▸ YOUR TASK:
Once the line containing "P99F is shown" is found in the listing below, return it and each line after it through the last, exactly as given.

▸ RECORDS FOR PROCESSING:
···

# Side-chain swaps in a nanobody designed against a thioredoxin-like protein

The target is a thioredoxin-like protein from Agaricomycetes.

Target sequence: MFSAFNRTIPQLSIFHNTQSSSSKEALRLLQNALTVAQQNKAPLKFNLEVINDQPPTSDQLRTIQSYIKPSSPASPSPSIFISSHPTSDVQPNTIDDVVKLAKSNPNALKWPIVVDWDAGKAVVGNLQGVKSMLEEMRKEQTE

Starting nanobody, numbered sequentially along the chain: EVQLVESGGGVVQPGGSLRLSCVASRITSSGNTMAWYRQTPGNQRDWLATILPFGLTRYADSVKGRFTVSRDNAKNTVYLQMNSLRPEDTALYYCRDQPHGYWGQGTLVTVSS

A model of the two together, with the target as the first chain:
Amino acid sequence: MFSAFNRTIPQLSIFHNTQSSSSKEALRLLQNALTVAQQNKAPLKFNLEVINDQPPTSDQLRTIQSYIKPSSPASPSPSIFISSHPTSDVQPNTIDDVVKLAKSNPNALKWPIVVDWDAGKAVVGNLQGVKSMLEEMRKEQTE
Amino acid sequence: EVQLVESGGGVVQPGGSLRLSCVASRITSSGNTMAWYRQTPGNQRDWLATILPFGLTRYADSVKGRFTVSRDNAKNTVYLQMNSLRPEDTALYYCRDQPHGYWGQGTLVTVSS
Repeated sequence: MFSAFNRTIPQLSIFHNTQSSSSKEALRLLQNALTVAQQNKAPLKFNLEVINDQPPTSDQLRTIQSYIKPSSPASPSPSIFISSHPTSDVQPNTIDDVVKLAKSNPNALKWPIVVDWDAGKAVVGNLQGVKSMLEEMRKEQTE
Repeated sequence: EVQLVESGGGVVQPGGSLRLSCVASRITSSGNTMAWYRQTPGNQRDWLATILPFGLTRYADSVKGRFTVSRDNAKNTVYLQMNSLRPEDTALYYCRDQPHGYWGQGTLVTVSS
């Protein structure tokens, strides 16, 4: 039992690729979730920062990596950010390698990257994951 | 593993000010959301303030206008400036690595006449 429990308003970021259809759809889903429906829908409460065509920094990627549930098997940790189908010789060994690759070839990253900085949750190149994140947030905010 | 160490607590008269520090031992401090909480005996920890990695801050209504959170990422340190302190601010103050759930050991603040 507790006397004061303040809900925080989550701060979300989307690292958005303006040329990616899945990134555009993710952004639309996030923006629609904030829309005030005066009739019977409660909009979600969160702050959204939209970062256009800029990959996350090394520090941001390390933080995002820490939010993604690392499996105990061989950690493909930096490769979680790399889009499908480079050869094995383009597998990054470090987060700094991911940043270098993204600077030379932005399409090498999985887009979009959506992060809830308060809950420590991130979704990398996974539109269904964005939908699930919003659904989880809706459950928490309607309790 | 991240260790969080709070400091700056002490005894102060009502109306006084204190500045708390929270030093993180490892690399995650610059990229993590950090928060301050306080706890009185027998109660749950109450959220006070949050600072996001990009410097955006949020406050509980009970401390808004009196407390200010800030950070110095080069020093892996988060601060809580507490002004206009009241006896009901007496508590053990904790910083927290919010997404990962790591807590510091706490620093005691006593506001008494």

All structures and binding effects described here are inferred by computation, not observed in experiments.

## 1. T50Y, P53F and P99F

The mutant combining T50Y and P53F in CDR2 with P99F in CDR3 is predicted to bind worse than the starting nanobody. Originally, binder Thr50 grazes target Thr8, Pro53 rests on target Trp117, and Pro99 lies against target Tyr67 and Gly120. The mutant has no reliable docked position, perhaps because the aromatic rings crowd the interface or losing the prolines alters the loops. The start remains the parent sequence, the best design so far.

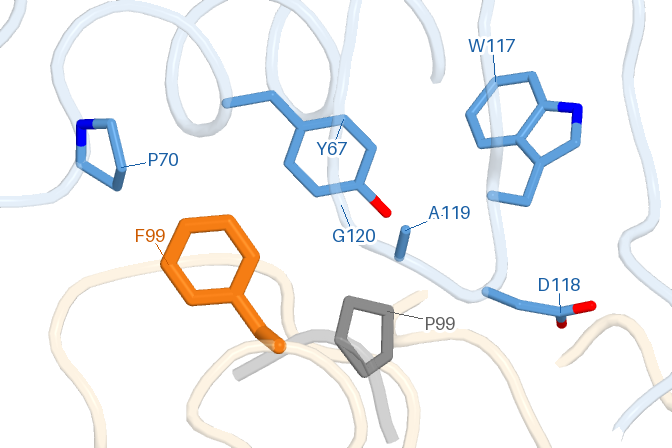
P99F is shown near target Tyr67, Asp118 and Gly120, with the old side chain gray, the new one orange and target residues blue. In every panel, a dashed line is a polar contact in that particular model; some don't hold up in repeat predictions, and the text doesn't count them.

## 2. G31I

···

▸ REPLY:
P99F is shown near target Tyr67, Asp118 and Gly120, with the old side chain gray, the new one orange and target residues blue. In every panel, a dashed line is a polar contact in that particular model; some don't hold up in repeat predictions, and the text doesn't count them.

## 2. G31I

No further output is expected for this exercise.